Nesse sentido, Magna Carta Brasileira de 1988, no artigo 134 e parágrafo único, tornou realidade, de certa forma, o sonho de Santo Ivo, ao instituir pioneiramente no mundo a Defensoria Pública.

ANEDOTA

Santo Ivo é igualmente alvo de uma célebre anedota jurídica.

Nesse diapasão, e como uma singela forma de homenagear a figura sempre atual do Barão de Itararé, o qual em 29 de janeiro de 2007 estaria completando 112 anos de vida, peço vênia para transcrever na íntegra um trecho extraído do livro "Máximas e Mínimas do Barão de Itararé":

"Como entrou no Céu o primeiro advogado”.

Logo que Santo Ivo morreu, encaminhou-se ao Céu e bateu à porta, que São Pedro não se atreveu a abrir, subestimando as razões do bom santo. - Faço o que quiseres - repetia o porteiro do Céu -, mas não acho que deva permitir a entrada a um advogado, não só porque nem um tem assento entre os santos, mas também porque, muito ao contrário, juraria que se encontram no inferno todos os de tua profissão.

Santo Ivo não se desconcertou; antes, como bom advogado, teve tão convincentes razões para rebater as de São Pedro que este lhe permitiu finalmente entrar no Céu, mas com a condição de permanecer junto à porta.

O hóspede entrou calmamente, sentou-se no lugar indicado por São Pedro, que foi participar a Nosso Senhor o sucedido...
- Fizeste mal!
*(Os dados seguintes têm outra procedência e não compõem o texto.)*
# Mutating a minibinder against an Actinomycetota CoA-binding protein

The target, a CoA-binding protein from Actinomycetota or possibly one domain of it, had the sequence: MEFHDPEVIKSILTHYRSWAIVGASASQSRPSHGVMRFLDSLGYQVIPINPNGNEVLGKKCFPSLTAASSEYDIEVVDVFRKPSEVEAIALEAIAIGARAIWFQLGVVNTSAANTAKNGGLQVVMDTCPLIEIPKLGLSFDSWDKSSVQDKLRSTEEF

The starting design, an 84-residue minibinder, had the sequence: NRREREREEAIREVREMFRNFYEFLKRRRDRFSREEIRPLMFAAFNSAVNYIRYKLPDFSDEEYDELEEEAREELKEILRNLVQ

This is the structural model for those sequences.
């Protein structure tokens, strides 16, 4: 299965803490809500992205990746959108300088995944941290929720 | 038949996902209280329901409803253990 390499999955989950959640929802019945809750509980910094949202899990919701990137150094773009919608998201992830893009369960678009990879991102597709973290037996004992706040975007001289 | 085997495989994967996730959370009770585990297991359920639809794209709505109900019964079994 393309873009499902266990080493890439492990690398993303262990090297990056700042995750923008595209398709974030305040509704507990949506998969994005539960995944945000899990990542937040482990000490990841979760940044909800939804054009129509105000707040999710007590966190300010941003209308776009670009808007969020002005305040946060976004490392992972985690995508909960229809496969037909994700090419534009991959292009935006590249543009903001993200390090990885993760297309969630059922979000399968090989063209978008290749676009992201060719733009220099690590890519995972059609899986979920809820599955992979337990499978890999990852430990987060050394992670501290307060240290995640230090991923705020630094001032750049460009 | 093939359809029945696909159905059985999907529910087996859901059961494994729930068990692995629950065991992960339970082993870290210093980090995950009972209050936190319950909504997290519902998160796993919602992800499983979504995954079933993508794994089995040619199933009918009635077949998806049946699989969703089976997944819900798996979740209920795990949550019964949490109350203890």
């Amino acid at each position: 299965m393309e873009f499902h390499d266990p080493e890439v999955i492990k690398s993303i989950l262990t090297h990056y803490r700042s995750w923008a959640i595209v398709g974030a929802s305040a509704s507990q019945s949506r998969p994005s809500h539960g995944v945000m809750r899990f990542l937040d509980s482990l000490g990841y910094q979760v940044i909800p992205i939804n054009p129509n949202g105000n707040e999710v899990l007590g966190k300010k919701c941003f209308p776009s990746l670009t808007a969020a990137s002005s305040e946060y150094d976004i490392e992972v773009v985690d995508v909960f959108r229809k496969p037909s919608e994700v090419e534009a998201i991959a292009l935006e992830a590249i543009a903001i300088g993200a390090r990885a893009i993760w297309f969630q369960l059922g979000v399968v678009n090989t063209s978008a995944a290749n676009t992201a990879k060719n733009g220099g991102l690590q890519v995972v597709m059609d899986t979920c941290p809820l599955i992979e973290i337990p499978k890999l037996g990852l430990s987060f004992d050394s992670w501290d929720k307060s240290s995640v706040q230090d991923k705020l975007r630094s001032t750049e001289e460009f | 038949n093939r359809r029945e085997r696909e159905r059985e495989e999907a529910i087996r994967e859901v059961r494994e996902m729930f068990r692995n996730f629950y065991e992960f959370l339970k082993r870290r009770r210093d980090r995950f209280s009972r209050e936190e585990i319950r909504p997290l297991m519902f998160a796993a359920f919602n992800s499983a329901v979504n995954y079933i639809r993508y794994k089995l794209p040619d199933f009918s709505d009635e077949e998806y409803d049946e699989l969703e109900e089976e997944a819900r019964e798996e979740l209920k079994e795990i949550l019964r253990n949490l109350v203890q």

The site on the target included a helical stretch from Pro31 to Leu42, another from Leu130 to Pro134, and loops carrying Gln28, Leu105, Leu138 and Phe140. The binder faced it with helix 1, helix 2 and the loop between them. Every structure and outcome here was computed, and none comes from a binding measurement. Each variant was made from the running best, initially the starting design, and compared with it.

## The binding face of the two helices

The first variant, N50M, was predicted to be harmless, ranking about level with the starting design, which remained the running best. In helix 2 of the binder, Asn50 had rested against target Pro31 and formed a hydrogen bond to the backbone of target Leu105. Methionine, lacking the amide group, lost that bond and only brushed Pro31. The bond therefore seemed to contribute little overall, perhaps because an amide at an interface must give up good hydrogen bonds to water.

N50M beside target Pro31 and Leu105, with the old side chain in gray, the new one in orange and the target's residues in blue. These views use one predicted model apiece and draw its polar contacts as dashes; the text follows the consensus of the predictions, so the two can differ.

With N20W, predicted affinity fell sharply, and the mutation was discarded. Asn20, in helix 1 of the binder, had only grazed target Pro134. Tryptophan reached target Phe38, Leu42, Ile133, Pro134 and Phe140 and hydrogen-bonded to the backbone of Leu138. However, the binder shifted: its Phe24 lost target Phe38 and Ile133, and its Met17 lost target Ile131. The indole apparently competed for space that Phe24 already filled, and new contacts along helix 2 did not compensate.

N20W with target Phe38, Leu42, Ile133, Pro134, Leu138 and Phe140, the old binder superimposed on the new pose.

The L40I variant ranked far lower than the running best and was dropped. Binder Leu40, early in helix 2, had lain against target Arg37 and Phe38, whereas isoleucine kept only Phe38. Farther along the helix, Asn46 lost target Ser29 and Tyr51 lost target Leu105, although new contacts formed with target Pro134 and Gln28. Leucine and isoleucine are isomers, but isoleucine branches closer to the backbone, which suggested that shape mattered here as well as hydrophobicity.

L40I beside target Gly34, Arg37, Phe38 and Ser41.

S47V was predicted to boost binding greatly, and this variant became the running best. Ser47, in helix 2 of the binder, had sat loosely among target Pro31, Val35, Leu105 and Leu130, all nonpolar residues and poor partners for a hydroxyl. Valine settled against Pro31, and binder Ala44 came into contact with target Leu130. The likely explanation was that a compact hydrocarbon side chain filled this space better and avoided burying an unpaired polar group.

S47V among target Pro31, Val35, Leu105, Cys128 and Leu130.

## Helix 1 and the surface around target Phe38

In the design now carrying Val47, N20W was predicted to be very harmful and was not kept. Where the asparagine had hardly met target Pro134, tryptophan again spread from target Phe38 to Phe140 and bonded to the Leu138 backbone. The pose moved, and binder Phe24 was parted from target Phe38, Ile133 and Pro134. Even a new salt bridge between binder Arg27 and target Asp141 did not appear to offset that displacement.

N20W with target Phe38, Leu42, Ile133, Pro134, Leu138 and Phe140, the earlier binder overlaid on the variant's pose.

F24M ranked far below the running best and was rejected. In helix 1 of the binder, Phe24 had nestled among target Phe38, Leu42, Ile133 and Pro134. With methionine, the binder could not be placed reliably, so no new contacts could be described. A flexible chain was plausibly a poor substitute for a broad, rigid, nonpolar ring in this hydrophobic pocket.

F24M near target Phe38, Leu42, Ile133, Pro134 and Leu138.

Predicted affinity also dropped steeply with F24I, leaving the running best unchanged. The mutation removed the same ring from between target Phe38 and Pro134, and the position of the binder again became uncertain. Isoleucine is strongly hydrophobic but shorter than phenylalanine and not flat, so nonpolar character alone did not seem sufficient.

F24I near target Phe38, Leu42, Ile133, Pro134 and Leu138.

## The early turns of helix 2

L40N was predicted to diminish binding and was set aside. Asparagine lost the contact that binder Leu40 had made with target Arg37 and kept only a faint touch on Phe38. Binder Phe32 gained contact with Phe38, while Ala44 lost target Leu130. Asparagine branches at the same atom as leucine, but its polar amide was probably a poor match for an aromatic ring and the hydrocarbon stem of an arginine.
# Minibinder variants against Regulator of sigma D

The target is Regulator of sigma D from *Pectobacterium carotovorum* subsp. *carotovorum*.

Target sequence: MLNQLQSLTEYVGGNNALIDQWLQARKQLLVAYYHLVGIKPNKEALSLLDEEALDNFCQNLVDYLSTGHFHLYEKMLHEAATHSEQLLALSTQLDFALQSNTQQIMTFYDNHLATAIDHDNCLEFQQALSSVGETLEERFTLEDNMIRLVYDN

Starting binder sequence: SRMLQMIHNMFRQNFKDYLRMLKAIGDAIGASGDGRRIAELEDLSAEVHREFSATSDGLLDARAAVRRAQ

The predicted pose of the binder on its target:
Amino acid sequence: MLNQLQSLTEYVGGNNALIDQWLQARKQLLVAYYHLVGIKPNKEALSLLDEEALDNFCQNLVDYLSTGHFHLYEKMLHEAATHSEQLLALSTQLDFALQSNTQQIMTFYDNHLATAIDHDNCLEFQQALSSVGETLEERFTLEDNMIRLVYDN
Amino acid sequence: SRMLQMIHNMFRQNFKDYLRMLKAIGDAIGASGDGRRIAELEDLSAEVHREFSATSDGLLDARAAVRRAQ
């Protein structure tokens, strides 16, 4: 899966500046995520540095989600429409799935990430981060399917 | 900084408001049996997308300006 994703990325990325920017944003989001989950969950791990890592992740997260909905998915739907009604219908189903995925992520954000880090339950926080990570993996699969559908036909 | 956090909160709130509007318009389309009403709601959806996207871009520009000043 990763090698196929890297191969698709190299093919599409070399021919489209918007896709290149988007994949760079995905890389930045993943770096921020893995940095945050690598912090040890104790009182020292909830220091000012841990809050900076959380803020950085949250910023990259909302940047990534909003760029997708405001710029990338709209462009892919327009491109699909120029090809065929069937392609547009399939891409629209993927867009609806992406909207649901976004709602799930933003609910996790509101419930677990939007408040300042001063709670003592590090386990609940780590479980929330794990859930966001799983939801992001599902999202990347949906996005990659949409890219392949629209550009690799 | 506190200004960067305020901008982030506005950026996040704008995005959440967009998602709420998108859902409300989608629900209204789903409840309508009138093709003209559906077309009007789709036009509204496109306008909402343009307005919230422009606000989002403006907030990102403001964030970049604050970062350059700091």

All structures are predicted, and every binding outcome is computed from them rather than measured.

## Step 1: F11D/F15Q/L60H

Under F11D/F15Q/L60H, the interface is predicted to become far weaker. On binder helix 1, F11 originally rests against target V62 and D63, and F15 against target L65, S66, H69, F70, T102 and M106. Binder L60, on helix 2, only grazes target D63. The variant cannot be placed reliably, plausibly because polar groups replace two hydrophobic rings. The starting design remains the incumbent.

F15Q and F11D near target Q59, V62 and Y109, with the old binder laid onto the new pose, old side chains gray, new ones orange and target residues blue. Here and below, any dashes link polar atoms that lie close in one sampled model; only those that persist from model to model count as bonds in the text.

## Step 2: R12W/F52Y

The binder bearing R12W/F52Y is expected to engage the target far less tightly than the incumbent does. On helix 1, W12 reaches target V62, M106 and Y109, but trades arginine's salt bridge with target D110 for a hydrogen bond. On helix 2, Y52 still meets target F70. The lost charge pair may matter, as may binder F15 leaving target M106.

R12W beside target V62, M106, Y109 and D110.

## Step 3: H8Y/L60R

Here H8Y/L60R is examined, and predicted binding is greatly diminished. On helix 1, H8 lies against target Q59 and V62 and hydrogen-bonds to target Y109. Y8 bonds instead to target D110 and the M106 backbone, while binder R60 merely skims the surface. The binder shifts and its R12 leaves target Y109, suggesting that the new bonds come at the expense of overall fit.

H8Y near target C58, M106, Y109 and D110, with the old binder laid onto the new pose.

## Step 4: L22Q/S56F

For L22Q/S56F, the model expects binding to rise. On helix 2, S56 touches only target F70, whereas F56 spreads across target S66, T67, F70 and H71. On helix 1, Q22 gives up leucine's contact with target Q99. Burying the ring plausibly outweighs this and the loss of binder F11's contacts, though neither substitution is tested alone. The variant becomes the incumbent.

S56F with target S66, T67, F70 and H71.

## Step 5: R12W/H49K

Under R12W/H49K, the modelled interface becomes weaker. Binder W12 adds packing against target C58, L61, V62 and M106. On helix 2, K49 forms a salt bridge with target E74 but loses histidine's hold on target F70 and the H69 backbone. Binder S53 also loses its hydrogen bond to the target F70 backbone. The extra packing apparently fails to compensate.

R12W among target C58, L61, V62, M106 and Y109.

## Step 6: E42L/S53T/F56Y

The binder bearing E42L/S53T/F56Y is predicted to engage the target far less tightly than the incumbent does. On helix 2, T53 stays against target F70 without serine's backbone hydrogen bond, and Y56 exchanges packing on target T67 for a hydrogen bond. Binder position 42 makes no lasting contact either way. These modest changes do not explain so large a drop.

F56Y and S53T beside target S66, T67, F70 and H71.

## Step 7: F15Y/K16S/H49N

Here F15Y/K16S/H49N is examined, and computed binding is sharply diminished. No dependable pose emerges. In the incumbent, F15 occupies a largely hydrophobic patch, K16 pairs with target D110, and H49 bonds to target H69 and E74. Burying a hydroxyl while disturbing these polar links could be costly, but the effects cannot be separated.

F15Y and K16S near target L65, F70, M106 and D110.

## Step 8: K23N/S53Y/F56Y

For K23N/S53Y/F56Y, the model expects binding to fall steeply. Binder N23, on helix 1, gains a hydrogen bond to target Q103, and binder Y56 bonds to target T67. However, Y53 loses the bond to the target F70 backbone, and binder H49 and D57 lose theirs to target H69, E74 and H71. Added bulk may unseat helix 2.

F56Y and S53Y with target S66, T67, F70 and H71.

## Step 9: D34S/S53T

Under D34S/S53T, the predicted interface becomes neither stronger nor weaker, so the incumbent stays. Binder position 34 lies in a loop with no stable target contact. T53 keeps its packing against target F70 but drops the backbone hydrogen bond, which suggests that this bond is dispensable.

Muito mal, Pedro! - respondeu Deus, quando acabou de escutá-lo. - Havia resolvido que nenhum advogado entraria no Céu, e tinha cá minhas razões para isso. Mas já que está, deixa ficar; sem embargo, não deixes que ele se misture com os outros santos, pois do contrário acabarão no Céu a paz e a boa harmonia. Não o deixes passar além da porta.

Aborrecido e cabisbaixo, voltou São Pedro aonde estava Santo Ivo e comunicou-lhe as ordens dadas pelo Senhor. O Santo advogado encolheu os ombros e, à guisa de passatempo, começou a entabular conversa com São Pedro.

- Que posto ocupas aqui no Céu?

- Não sabes? Sou o porteiro.

- Por quanto tempo?...

- Para todo o sempre.

- Deixa disso. Só se tiveres algum contrato firmado...

- Não há contrato nem coisa que o valha, e para dizer a verdade não há necessidade disso.

- Como assim? Então não estás vendo, grande ingênuo, que qualquer dia Deus pode ter a idéia de te destituir, sem mais nem menos, do cargo que com zelo vens desempenhando há tanto tempo, sem que possas fazer valer teus direitos?
São Pedro coçou a orelha, e, mais amofinado que antes, foi novamente falar com Deus.

- Vamos lá, que é que pensas?

- Preciso de um contrato em que se declare que sou o porteiro do Céu para todo o sempre. Até hoje temos deixado as coisas andar à vontade; mas se vos der na idéia, qualquer dia me destituís do cargo que com tanto zelo...

- Não te dizia eu? Tudo isso são trapaças daquele advogadozinho que tens na porta e que soube encher-te a cabeça.
E ajuntou depois, tomando uma resolução:

- Anda, Pedro, corre e manda-o entrar imediatamente, pois prefiro tê-lo perto de mim a vê-lo junto à porta.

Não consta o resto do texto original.